(Task inputs)

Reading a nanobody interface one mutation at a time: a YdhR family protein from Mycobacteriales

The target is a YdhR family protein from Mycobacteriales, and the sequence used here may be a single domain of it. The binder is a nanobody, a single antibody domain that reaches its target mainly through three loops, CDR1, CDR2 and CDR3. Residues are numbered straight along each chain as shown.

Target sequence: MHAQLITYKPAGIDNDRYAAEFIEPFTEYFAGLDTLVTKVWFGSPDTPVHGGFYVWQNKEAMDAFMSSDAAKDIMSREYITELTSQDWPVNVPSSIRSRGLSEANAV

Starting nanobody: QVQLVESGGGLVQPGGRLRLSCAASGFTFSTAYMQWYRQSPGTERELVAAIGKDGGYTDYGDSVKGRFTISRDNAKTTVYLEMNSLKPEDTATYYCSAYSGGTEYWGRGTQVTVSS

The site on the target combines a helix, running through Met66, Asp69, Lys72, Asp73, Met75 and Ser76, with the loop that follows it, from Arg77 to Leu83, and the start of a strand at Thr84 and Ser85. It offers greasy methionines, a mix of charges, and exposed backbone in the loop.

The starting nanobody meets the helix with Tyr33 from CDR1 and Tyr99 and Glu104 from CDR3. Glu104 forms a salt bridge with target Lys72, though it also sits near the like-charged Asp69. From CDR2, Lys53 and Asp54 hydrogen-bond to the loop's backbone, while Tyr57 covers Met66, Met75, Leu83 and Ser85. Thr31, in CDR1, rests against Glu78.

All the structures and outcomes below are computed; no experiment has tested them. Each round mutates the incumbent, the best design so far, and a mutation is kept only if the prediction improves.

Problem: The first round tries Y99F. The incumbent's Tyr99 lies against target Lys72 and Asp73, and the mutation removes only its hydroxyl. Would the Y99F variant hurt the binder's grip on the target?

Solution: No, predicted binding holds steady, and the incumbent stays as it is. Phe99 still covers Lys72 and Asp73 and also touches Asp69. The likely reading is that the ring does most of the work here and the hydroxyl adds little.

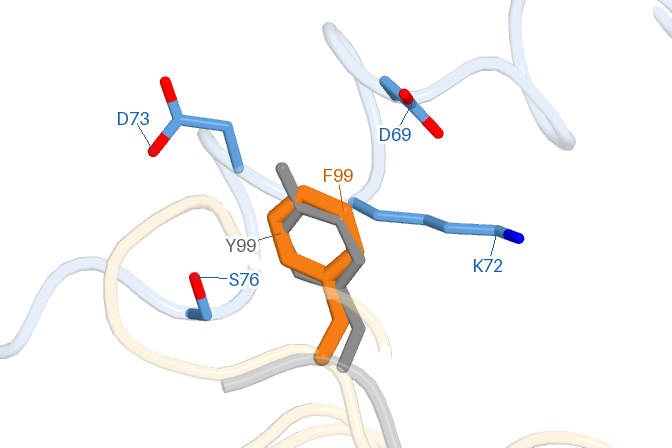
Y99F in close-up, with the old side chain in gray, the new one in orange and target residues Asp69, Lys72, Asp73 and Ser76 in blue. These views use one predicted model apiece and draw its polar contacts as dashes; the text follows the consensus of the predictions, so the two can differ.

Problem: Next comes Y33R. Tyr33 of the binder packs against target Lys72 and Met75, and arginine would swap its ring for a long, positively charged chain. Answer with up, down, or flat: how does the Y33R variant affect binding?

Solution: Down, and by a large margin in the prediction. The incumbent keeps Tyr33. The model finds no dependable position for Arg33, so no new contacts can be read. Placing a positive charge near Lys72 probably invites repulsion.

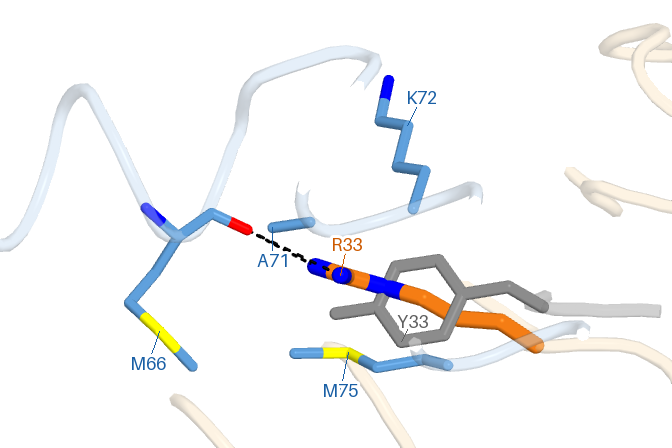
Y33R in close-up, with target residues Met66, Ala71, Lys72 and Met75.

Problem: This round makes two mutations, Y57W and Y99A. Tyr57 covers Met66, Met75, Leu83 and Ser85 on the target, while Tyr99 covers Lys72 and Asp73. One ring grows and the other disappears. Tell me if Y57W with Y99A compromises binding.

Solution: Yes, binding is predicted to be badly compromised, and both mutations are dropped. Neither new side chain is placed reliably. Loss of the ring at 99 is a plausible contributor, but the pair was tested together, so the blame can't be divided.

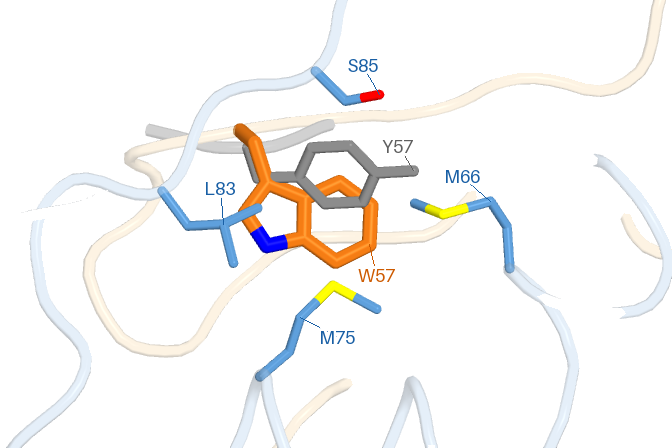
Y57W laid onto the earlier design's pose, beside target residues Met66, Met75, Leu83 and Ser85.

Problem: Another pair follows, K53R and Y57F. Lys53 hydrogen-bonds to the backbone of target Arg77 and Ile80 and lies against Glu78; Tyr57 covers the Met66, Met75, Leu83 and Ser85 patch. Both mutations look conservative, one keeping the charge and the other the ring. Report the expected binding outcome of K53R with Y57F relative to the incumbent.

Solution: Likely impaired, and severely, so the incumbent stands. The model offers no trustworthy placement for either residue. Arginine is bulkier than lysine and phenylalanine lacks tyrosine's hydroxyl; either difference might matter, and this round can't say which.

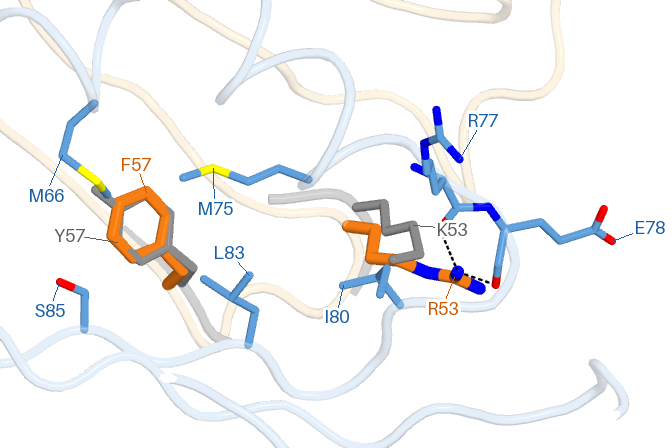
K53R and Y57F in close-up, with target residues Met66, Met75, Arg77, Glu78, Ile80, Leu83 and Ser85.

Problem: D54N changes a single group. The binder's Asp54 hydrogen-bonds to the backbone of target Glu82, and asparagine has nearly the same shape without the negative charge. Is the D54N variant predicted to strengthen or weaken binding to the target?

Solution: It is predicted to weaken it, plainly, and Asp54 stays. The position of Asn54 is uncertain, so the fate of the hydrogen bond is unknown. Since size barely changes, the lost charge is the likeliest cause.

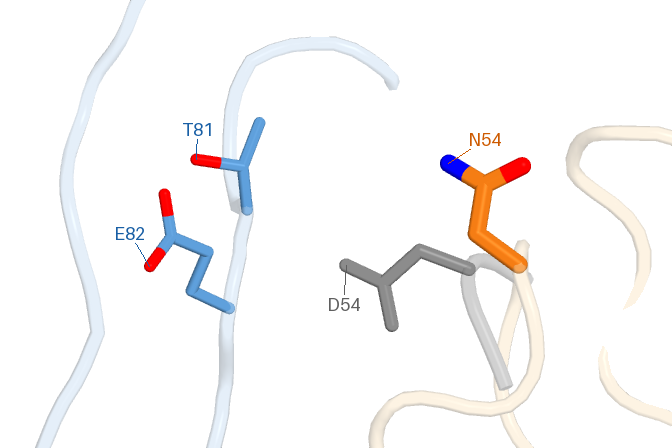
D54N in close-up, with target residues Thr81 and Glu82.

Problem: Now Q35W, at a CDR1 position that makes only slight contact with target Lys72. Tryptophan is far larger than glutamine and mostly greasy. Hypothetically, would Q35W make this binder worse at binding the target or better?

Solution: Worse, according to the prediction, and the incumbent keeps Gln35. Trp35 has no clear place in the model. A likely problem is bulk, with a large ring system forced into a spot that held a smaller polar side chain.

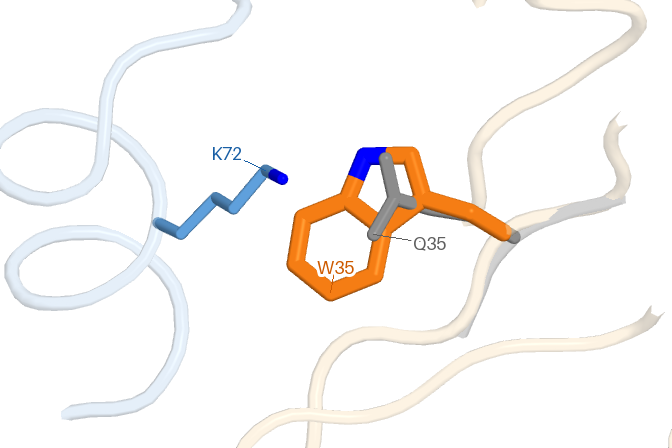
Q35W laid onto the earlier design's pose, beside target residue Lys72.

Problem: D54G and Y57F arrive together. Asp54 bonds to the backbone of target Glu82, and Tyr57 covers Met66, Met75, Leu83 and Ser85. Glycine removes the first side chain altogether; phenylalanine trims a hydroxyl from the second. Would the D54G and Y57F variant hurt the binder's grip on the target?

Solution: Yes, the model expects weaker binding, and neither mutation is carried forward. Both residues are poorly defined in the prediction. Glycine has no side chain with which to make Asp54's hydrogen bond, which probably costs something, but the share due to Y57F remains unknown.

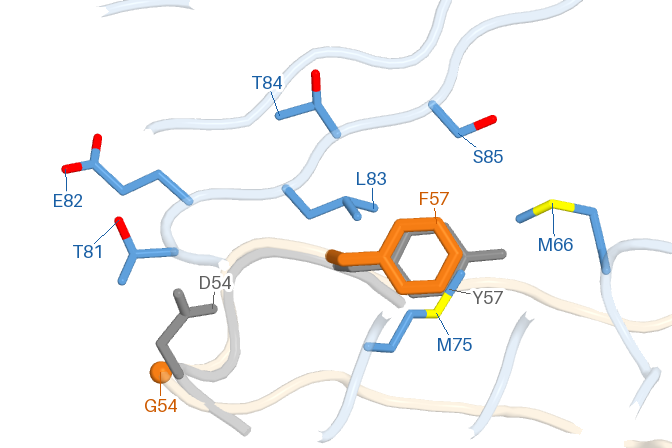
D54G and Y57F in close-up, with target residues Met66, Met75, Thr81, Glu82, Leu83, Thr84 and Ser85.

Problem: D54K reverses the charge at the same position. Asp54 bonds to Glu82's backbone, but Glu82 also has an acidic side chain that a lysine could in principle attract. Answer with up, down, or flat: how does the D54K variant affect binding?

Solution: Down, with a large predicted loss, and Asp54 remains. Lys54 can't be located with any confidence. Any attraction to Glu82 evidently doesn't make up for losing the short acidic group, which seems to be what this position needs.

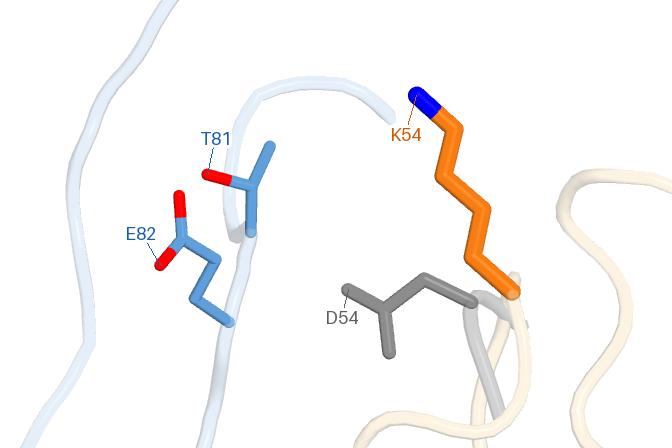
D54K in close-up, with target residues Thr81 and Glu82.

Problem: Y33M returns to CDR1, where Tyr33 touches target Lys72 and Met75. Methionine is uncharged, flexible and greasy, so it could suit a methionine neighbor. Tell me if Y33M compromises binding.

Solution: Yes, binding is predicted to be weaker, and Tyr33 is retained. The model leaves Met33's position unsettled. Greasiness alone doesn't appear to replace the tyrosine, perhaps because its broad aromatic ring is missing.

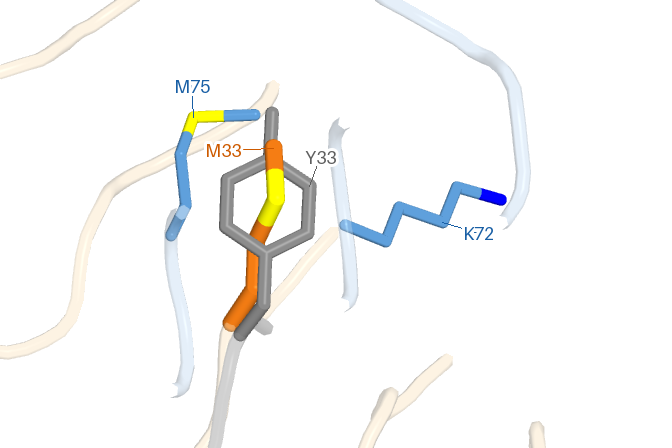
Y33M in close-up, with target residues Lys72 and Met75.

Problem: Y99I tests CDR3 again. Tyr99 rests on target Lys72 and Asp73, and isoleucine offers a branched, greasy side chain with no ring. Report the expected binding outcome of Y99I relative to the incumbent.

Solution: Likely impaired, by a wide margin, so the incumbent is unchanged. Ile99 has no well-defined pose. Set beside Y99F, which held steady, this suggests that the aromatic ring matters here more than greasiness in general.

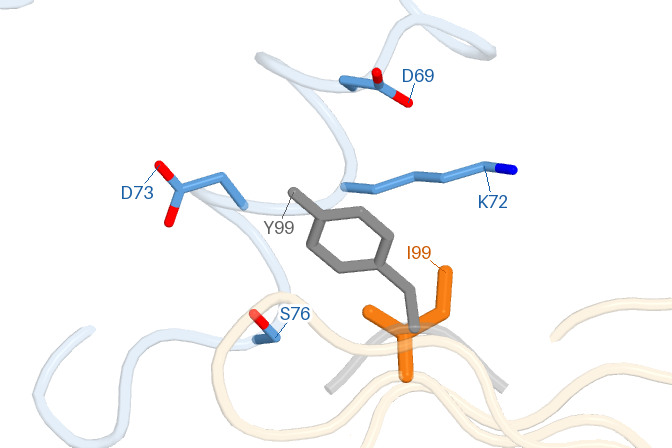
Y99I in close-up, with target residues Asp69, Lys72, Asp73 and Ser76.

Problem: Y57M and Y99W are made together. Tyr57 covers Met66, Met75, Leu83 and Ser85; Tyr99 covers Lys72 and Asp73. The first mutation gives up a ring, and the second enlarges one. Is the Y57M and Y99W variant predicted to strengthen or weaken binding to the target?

(End Task inputs)

▸ Activity: Your answer is all of the records restated word for word, pictures excluded.

▸ Exercise response:
Reading a nanobody interface one mutation at a time: a YdhR family protein from Mycobacteriales

The target is a YdhR family protein from Mycobacteriales, and the sequence used here may be a single domain of it. The binder is a nanobody, a single antibody domain that reaches its target mainly through three loops, CDR1, CDR2 and CDR3. Residues are numbered straight along each chain as shown.

Target sequence: MHAQLITYKPAGIDNDRYAAEFIEPFTEYFAGLDTLVTKVWFGSPDTPVHGGFYVWQNKEAMDAFMSSDAAKDIMSREYITELTSQDWPVNVPSSIRSRGLSEANAV

Starting nanobody: QVQLVESGGGLVQPGGRLRLSCAASGFTFSTAYMQWYRQSPGTERELVAAIGKDGGYTDYGDSVKGRFTISRDNAKTTVYLEMNSLKPEDTATYYCSAYSGGTEYWGRGTQVTVSS

The site on the target combines a helix, running through Met66, Asp69, Lys72, Asp73, Met75 and Ser76, with the loop that follows it, from Arg77 to Leu83, and the start of a strand at Thr84 and Ser85. It offers greasy methionines, a mix of charges, and exposed backbone in the loop.

The starting nanobody meets the helix with Tyr33 from CDR1 and Tyr99 and Glu104 from CDR3. Glu104 forms a salt bridge with target Lys72, though it also sits near the like-charged Asp69. From CDR2, Lys53 and Asp54 hydrogen-bond to the loop's backbone, while Tyr57 covers Met66, Met75, Leu83 and Ser85. Thr31, in CDR1, rests against Glu78.

All the structures and outcomes below are computed; no experiment has tested them. Each round mutates the incumbent, the best design so far, and a mutation is kept only if the prediction improves.

Problem: The first round tries Y99F. The incumbent's Tyr99 lies against target Lys72 and Asp73, and the mutation removes only its hydroxyl. Would the Y99F variant hurt the binder's grip on the target?

Solution: No, predicted binding holds steady, and the incumbent stays as it is. Phe99 still covers Lys72 and Asp73 and also touches Asp69. The likely reading is that the ring does most of the work here and the hydroxyl adds little.

Y99F in close-up, with the old side chain in gray, the new one in orange and target residues Asp69, Lys72, Asp73 and Ser76 in blue. These views use one predicted model apiece and draw its polar contacts as dashes; the text follows the consensus of the predictions, so the two can differ.

Problem: Next comes Y33R. Tyr33 of the binder packs against target Lys72 and Met75, and arginine would swap its ring for a long, positively charged chain. Answer with up, down, or flat: how does the Y33R variant affect binding?

Solution: Down, and by a large margin in the prediction. The incumbent keeps Tyr33. The model finds no dependable position for Arg33, so no new contacts can be read. Placing a positive charge near Lys72 probably invites repulsion.

Y33R in close-up, with target residues Met66, Ala71, Lys72 and Met75.

Problem: This round makes two mutations, Y57W and Y99A. Tyr57 covers Met66, Met75, Leu83 and Ser85 on the target, while Tyr99 covers Lys72 and Asp73. One ring grows and the other disappears. Tell me if Y57W with Y99A compromises binding.

Solution: Yes, binding is predicted to be badly compromised, and both mutations are dropped. Neither new side chain is placed reliably. Loss of the ring at 99 is a plausible contributor, but the pair was tested together, so the blame can't be divided.

Y57W laid onto the earlier design's pose, beside target residues Met66, Met75, Leu83 and Ser85.

Problem: Another pair follows, K53R and Y57F. Lys53 hydrogen-bonds to the backbone of target Arg77 and Ile80 and lies against Glu78; Tyr57 covers the Met66, Met75, Leu83 and Ser85 patch. Both mutations look conservative, one keeping the charge and the other the ring. Report the expected binding outcome of K53R with Y57F relative to the incumbent.

Solution: Likely impaired, and severely, so the incumbent stands. The model offers no trustworthy placement for either residue. Arginine is bulkier than lysine and phenylalanine lacks tyrosine's hydroxyl; either difference might matter, and this round can't say which.

K53R and Y57F in close-up, with target residues Met66, Met75, Arg77, Glu78, Ile80, Leu83 and Ser85.

Problem: D54N changes a single group. The binder's Asp54 hydrogen-bonds to the backbone of target Glu82, and asparagine has nearly the same shape without the negative charge. Is the D54N variant predicted to strengthen or weaken binding to the target?

Solution: It is predicted to weaken it, plainly, and Asp54 stays. The position of Asn54 is uncertain, so the fate of the hydrogen bond is unknown. Since size barely changes, the lost charge is the likeliest cause.

D54N in close-up, with target residues Thr81 and Glu82.

Problem: Now Q35W, at a CDR1 position that makes only slight contact with target Lys72. Tryptophan is far larger than glutamine and mostly greasy. Hypothetically, would Q35W make this binder worse at binding the target or better?

Solution: Worse, according to the prediction, and the incumbent keeps Gln35. Trp35 has no clear place in the model. A likely problem is bulk, with a large ring system forced into a spot that held a smaller polar side chain.

Q35W laid onto the earlier design's pose, beside target residue Lys72.

Problem: D54G and Y57F arrive together. Asp54 bonds to the backbone of target Glu82, and Tyr57 covers Met66, Met75, Leu83 and Ser85. Glycine removes the first side chain altogether; phenylalanine trims a hydroxyl from the second. Would the D54G and Y57F variant hurt the binder's grip on the target?

Solution: Yes, the model expects weaker binding, and neither mutation is carried forward. Both residues are poorly defined in the prediction. Glycine has no side chain with which to make Asp54's hydrogen bond, which probably costs something, but the share due to Y57F remains unknown.

D54G and Y57F in close-up, with target residues Met66, Met75, Thr81, Glu82, Leu83, Thr84 and Ser85.

Problem: D54K reverses the charge at the same position. Asp54 bonds to Glu82's backbone, but Glu82 also has an acidic side chain that a lysine could in principle attract. Answer with up, down, or flat: how does the D54K variant affect binding?

Solution: Down, with a large predicted loss, and Asp54 remains. Lys54 can't be located with any confidence. Any attraction to Glu82 evidently doesn't make up for losing the short acidic group, which seems to be what this position needs.

D54K in close-up, with target residues Thr81 and Glu82.

Problem: Y33M returns to CDR1, where Tyr33 touches target Lys72 and Met75. Methionine is uncharged, flexible and greasy, so it could suit a methionine neighbor. Tell me if Y33M compromises binding.

Solution: Yes, binding is predicted to be weaker, and Tyr33 is retained. The model leaves Met33's position unsettled. Greasiness alone doesn't appear to replace the tyrosine, perhaps because its broad aromatic ring is missing.

Y33M in close-up, with target residues Lys72 and Met75.

Problem: Y99I tests CDR3 again. Tyr99 rests on target Lys72 and Asp73, and isoleucine offers a branched, greasy side chain with no ring. Report the expected binding outcome of Y99I relative to the incumbent.

Solution: Likely impaired, by a wide margin, so the incumbent is unchanged. Ile99 has no well-defined pose. Set beside Y99F, which held steady, this suggests that the aromatic ring matters here more than greasiness in general.

Y99I in close-up, with target residues Asp69, Lys72, Asp73 and Ser76.

Problem: Y57M and Y99W are made together. Tyr57 covers Met66, Met75, Leu83 and Ser85; Tyr99 covers Lys72 and Asp73. The first mutation gives up a ring, and the second enlarges one. Is the Y57M and Y99W variant predicted to strengthen or weaken binding to the target?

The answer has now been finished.